Рассматривая дела и бумаги своей покойной жены, он к ее памяти не испытывал никакого чувства, кроме жалости в том, что она не знала того счастья, которое он знал теперь. Князь Василий, особенно гордый теперь получением нового места и звезды, представлялся ему трогательным, добрым и жалким стариком.
Пьер часто потом вспоминал это время счастливого безумия. Все суждения, которые он составил себе о людях и обстоятельствах за этот период времени, остались для него навсегда верными. Он не только не отрекался впоследствии от этих взглядов на людей и вещи, но, напротив, в внутренних сомнениях и противуречиях прибегал к тому взгляду, который он имел в это время безумия, и взгляд этот всегда оказывался верен.
«Может быть, – думал он, – я и казался тогда странен и смешон; но я тогда не был так безумен, как казалось. Напротив, я был тогда умнее и проницательнее, чем когда либо, и понимал все, что стоит понимать в жизни, потому что… я был счастлив».
Безумие Пьера состояло в том, что он не дожидался, как прежде, личных причин, которые он называл достоинствами людей, для того чтобы любить их, а любовь переполняла его сердце, и он, беспричинно любя людей, находил несомненные причины, за которые стоило любить их.


С первого того вечера, когда Наташа, после отъезда Пьера, с радостно насмешливой улыбкой сказала княжне Марье, что он точно, ну точно из бани, и сюртучок, и стриженый, с этой минуты что то скрытое и самой ей неизвестное, но непреодолимое проснулось в душе Наташи.
Все: лицо, походка, взгляд, голос – все вдруг изменилось в ней. Неожиданные для нее самой – сила жизни, надежды на счастье всплыли наружу и требовали удовлетворения. С первого вечера Наташа как будто забыла все то, что с ней было. Она с тех пор ни разу не пожаловалась на свое положение, ни одного слова не сказала о прошедшем и не боялась уже делать веселые планы на будущее. Она мало говорила о Пьере, но когда княжна Марья упоминала о нем, давно потухший блеск зажигался в ее глазах и губы морщились странной улыбкой.
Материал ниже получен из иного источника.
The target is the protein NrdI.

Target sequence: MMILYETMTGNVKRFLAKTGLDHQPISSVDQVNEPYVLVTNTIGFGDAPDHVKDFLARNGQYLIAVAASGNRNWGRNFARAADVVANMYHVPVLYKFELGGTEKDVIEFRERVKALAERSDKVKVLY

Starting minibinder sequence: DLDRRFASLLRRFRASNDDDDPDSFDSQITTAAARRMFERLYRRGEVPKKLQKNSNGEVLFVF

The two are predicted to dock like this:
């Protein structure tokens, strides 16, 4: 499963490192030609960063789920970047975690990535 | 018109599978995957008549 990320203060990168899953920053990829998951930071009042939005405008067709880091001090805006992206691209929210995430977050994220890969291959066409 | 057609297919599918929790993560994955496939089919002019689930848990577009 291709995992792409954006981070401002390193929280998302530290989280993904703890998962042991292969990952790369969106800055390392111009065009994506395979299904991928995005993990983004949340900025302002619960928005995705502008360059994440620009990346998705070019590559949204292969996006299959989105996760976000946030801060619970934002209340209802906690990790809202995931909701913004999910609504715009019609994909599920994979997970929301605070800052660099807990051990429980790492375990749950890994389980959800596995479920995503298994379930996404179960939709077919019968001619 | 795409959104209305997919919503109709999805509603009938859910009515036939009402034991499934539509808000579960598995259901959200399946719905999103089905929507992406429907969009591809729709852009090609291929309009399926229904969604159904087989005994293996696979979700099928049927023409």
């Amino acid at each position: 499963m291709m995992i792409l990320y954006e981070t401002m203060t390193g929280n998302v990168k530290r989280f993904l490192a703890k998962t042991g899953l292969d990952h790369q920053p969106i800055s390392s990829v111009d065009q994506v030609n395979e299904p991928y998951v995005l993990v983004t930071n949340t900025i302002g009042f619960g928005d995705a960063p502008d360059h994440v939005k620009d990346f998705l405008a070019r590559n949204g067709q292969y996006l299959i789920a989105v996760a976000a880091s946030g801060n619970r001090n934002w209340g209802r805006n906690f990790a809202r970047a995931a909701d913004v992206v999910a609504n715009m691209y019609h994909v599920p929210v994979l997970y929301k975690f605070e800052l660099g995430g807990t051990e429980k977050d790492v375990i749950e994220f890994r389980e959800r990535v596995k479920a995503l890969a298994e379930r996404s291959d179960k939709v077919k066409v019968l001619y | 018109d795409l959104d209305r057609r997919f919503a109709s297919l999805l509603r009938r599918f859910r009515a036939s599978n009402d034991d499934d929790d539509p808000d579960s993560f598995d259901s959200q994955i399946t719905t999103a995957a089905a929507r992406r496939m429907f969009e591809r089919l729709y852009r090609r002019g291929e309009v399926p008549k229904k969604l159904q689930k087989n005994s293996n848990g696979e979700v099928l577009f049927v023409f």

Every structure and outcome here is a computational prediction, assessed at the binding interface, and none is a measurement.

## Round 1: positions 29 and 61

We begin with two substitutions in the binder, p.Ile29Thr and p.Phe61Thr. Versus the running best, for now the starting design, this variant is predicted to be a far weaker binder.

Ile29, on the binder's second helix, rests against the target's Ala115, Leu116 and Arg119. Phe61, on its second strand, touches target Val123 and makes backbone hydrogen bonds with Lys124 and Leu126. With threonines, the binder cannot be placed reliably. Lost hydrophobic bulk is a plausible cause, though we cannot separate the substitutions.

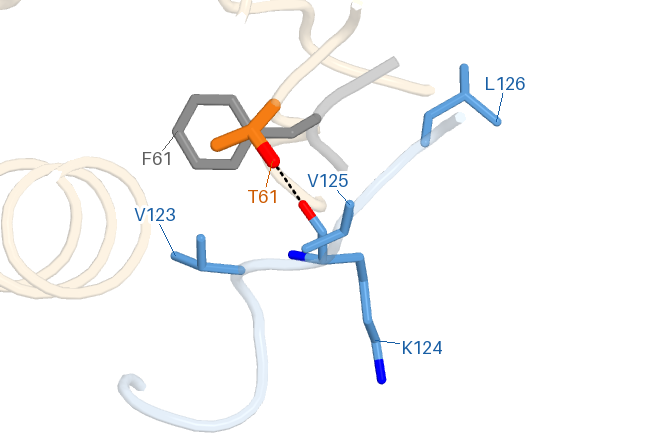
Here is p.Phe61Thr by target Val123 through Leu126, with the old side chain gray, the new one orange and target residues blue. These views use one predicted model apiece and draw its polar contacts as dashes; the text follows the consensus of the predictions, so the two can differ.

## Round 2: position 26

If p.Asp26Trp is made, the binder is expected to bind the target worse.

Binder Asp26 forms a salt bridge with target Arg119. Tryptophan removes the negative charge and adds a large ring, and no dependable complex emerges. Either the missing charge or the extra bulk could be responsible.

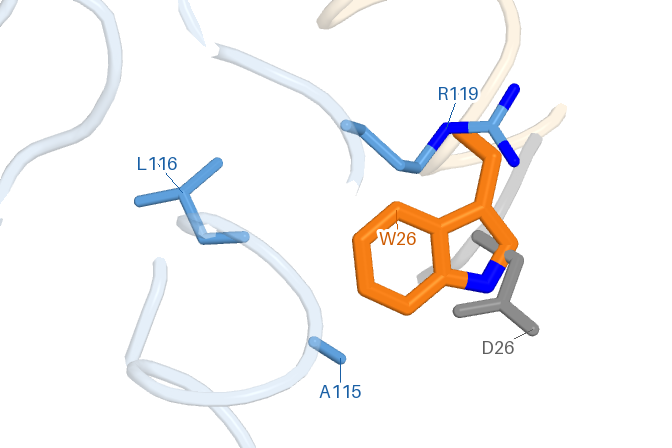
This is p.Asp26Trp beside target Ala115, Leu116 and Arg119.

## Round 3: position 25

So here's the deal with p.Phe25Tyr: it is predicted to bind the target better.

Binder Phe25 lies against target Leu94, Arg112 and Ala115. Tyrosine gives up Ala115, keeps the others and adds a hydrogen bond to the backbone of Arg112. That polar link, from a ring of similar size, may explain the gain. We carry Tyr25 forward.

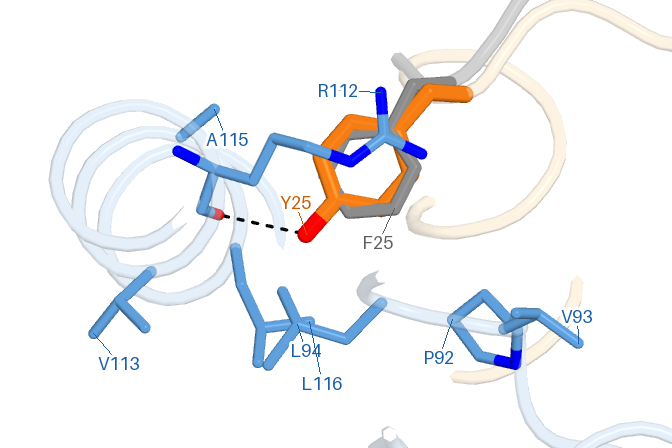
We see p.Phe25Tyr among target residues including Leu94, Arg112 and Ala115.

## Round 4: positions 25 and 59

Перемена, происшедшая в Наташе, сначала удивила княжну Марью; но когда она поняла ее значение, то перемена эта огорчила ее. «Неужели она так мало любила брата, что так скоро могла забыть его», – думала княжна Марья, когда она одна обдумывала происшедшую перемену. Но когда она была с Наташей, то не сердилась на нее и не упрекала ее. Проснувшаяся сила жизни, охватившая Наташу, была, очевидно, так неудержима, так неожиданна для нее самой, что княжна Марья в присутствии Наташи чувствовала, что она не имела права упрекать ее даже в душе своей.
Наташа с такой полнотой и искренностью вся отдалась новому чувству, что и не пыталась скрывать, что ей было теперь не горестно, а радостно и весело.
Когда, после ночного объяснения с Пьером, княжна Марья вернулась в свою комнату, Наташа встретила ее на пороге.
– Он сказал? Да? Он сказал? – повторила она. И радостное и вместе жалкое, просящее прощения за свою радость, выражение остановилось на лице Наташи.
– Я хотела слушать у двери; но я знала, что ты скажешь мне.
Как ни понятен, как ни трогателен был для княжны Марьи тот взгляд, которым смотрела на нее Наташа; как ни жалко ей было видеть ее волнение; но слова Наташи в первую минуту оскорбили княжну Марью. Она вспомнила о брате, о его любви.